[RECORDS PROVIDED]

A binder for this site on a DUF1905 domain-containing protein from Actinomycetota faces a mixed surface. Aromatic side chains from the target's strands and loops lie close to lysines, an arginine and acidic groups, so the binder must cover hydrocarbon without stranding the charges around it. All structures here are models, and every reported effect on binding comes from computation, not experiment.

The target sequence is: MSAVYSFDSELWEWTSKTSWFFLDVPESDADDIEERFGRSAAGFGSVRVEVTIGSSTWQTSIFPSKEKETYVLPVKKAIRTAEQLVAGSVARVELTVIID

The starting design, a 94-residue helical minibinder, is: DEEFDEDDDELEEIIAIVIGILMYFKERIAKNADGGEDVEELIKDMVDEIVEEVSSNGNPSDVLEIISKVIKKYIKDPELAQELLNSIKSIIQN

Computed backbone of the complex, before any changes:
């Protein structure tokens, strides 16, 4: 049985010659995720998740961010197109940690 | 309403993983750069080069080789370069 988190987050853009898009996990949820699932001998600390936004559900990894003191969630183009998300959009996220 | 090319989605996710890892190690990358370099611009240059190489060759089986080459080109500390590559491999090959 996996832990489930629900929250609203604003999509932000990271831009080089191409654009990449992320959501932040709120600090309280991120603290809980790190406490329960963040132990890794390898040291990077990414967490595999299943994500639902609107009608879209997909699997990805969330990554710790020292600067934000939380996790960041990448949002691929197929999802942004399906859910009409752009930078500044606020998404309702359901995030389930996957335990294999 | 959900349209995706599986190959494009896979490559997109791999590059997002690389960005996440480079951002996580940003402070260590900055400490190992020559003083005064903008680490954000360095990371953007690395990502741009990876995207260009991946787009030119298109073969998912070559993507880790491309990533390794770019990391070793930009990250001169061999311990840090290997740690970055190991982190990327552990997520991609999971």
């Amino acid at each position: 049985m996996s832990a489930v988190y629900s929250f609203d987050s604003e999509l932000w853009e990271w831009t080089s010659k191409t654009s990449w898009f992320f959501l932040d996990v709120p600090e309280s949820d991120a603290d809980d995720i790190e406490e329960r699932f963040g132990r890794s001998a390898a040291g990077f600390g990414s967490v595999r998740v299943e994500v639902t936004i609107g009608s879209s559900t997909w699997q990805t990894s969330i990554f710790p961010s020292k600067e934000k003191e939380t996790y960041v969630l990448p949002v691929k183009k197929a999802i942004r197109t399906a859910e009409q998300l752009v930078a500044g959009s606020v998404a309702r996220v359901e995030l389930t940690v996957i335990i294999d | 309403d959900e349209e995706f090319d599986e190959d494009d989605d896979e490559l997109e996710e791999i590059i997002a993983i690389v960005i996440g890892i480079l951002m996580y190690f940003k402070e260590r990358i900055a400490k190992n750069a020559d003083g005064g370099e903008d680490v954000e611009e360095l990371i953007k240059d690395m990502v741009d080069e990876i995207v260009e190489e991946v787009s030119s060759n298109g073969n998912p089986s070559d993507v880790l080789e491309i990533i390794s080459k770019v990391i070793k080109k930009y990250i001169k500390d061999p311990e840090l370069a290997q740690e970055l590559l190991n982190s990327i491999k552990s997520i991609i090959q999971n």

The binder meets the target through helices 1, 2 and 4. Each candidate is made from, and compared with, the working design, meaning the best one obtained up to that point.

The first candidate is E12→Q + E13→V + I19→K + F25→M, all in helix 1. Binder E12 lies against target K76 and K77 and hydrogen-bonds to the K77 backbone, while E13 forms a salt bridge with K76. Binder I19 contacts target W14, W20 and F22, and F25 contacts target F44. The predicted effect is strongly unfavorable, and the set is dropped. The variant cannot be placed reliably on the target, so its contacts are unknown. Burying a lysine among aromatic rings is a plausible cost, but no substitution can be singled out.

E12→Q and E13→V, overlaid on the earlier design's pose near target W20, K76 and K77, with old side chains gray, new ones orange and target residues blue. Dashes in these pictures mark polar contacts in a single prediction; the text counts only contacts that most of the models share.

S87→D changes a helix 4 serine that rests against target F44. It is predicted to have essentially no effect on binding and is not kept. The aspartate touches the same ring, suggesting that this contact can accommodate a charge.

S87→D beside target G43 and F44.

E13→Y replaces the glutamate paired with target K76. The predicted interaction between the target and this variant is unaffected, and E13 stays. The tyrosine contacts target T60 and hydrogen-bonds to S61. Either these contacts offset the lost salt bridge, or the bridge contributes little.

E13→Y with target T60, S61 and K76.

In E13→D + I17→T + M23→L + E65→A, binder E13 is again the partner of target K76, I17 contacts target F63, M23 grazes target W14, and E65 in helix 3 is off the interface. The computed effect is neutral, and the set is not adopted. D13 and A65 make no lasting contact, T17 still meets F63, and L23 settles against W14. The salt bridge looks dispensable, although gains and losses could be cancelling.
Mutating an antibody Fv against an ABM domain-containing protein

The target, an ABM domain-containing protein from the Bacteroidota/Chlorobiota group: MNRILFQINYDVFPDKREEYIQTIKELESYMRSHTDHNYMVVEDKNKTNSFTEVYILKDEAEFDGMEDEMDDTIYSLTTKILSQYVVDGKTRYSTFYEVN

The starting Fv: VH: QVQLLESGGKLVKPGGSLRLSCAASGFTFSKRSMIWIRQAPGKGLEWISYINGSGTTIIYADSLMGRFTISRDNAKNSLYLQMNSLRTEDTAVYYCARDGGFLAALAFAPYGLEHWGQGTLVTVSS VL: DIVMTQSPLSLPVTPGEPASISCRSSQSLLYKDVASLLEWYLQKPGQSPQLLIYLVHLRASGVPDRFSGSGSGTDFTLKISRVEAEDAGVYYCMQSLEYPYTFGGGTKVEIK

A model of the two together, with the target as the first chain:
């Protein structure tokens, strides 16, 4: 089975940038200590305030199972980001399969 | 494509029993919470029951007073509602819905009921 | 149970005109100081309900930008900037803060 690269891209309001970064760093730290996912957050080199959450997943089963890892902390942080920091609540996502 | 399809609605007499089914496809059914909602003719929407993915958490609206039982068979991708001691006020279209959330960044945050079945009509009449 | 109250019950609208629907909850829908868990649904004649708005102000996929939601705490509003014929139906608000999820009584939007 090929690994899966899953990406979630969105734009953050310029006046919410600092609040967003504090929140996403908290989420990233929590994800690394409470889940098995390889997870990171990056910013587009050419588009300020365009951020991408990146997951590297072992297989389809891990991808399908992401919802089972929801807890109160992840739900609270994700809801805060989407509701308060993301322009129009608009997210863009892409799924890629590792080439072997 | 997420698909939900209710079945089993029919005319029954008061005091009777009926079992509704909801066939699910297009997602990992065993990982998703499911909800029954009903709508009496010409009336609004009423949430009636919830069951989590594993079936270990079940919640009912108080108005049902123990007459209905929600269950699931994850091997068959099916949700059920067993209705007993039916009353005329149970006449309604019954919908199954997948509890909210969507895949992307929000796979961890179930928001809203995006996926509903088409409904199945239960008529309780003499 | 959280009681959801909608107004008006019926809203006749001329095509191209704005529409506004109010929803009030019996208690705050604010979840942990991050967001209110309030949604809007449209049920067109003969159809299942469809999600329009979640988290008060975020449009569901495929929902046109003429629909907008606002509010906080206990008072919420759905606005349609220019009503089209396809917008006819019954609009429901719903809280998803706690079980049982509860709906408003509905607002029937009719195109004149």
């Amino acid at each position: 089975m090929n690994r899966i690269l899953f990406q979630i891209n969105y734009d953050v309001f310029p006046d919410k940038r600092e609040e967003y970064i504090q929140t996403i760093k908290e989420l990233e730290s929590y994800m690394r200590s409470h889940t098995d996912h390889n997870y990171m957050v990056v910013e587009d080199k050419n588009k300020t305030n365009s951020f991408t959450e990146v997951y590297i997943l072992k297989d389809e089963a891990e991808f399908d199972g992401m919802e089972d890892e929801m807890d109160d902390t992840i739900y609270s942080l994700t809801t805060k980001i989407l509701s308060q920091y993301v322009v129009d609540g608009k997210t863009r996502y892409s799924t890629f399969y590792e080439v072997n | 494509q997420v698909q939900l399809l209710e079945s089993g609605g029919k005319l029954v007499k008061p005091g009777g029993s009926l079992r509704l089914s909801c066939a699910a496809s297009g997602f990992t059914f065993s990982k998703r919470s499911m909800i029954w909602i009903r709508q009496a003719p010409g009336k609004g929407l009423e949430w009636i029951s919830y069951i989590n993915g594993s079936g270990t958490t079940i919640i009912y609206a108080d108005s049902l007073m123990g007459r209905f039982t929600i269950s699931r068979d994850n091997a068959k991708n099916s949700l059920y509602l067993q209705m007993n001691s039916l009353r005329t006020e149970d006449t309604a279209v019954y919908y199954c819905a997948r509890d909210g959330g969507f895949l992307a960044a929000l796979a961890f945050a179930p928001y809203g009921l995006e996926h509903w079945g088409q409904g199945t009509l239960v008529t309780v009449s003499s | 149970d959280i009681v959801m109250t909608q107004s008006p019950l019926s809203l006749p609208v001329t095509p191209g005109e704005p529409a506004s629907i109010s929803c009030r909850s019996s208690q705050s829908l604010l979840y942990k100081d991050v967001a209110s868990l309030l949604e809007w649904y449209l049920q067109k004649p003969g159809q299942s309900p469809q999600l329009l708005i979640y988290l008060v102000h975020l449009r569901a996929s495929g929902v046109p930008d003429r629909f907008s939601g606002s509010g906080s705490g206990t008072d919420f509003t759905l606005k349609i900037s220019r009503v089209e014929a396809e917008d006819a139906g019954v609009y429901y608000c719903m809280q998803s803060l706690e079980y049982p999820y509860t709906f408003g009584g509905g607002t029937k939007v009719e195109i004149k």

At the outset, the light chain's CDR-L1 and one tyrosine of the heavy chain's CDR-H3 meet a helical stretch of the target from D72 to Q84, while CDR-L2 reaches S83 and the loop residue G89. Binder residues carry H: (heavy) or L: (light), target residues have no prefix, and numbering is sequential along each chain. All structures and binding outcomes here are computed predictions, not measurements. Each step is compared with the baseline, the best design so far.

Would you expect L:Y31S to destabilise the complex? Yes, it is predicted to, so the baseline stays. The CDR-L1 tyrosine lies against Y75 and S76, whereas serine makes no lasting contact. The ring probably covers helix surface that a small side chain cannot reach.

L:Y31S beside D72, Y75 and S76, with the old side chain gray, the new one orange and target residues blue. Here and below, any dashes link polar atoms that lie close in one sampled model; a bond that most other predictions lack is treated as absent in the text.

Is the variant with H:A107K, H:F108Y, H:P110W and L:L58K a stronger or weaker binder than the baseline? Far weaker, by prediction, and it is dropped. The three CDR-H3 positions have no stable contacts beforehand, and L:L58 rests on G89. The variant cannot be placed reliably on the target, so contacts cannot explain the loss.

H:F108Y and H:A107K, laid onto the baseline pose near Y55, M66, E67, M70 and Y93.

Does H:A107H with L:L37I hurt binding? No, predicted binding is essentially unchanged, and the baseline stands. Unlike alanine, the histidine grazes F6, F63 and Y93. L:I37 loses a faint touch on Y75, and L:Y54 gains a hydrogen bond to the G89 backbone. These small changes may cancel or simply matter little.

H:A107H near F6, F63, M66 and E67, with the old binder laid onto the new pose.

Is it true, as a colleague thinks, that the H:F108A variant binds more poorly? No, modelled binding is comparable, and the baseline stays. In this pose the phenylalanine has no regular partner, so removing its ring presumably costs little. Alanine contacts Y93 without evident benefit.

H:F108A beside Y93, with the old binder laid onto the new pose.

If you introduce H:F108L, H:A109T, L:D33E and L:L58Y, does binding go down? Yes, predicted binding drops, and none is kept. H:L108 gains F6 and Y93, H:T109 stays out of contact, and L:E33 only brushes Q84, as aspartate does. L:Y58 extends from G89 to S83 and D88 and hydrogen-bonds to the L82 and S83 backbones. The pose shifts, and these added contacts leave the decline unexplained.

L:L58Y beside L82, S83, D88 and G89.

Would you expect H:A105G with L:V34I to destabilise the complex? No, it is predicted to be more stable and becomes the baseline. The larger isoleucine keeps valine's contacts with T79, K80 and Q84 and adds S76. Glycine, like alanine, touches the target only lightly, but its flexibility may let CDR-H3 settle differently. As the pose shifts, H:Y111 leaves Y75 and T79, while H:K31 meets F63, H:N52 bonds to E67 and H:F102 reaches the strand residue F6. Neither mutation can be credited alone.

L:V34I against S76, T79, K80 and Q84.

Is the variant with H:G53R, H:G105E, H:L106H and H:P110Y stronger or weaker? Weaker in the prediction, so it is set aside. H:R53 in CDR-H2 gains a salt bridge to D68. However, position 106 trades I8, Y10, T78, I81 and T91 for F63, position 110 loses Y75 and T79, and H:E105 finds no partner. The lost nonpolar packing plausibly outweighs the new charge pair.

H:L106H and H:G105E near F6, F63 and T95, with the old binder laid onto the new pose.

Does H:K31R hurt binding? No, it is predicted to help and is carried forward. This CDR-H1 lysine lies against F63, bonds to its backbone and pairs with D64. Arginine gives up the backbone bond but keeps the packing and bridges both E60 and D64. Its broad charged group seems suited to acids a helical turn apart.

[/RECORDS PROVIDED]

## WORK TO COMPLETE
Read through the records above and copy the lines that contain "close".

## ANSWER FOR THIS EXERCISE
A binder for this site on a DUF1905 domain-containing protein from Actinomycetota faces a mixed surface. Aromatic side chains from the target's strands and loops lie close to lysines, an arginine and acidic groups, so the binder must cover hydrocarbon without stranding the charges around it. All structures here are models, and every reported effect on binding comes from computation, not experiment.
L:Y31S beside D72, Y75 and S76, with the old side chain gray, the new one orange and target residues blue. Here and below, any dashes link polar atoms that lie close in one sampled model; a bond that most other predictions lack is treated as absent in the text.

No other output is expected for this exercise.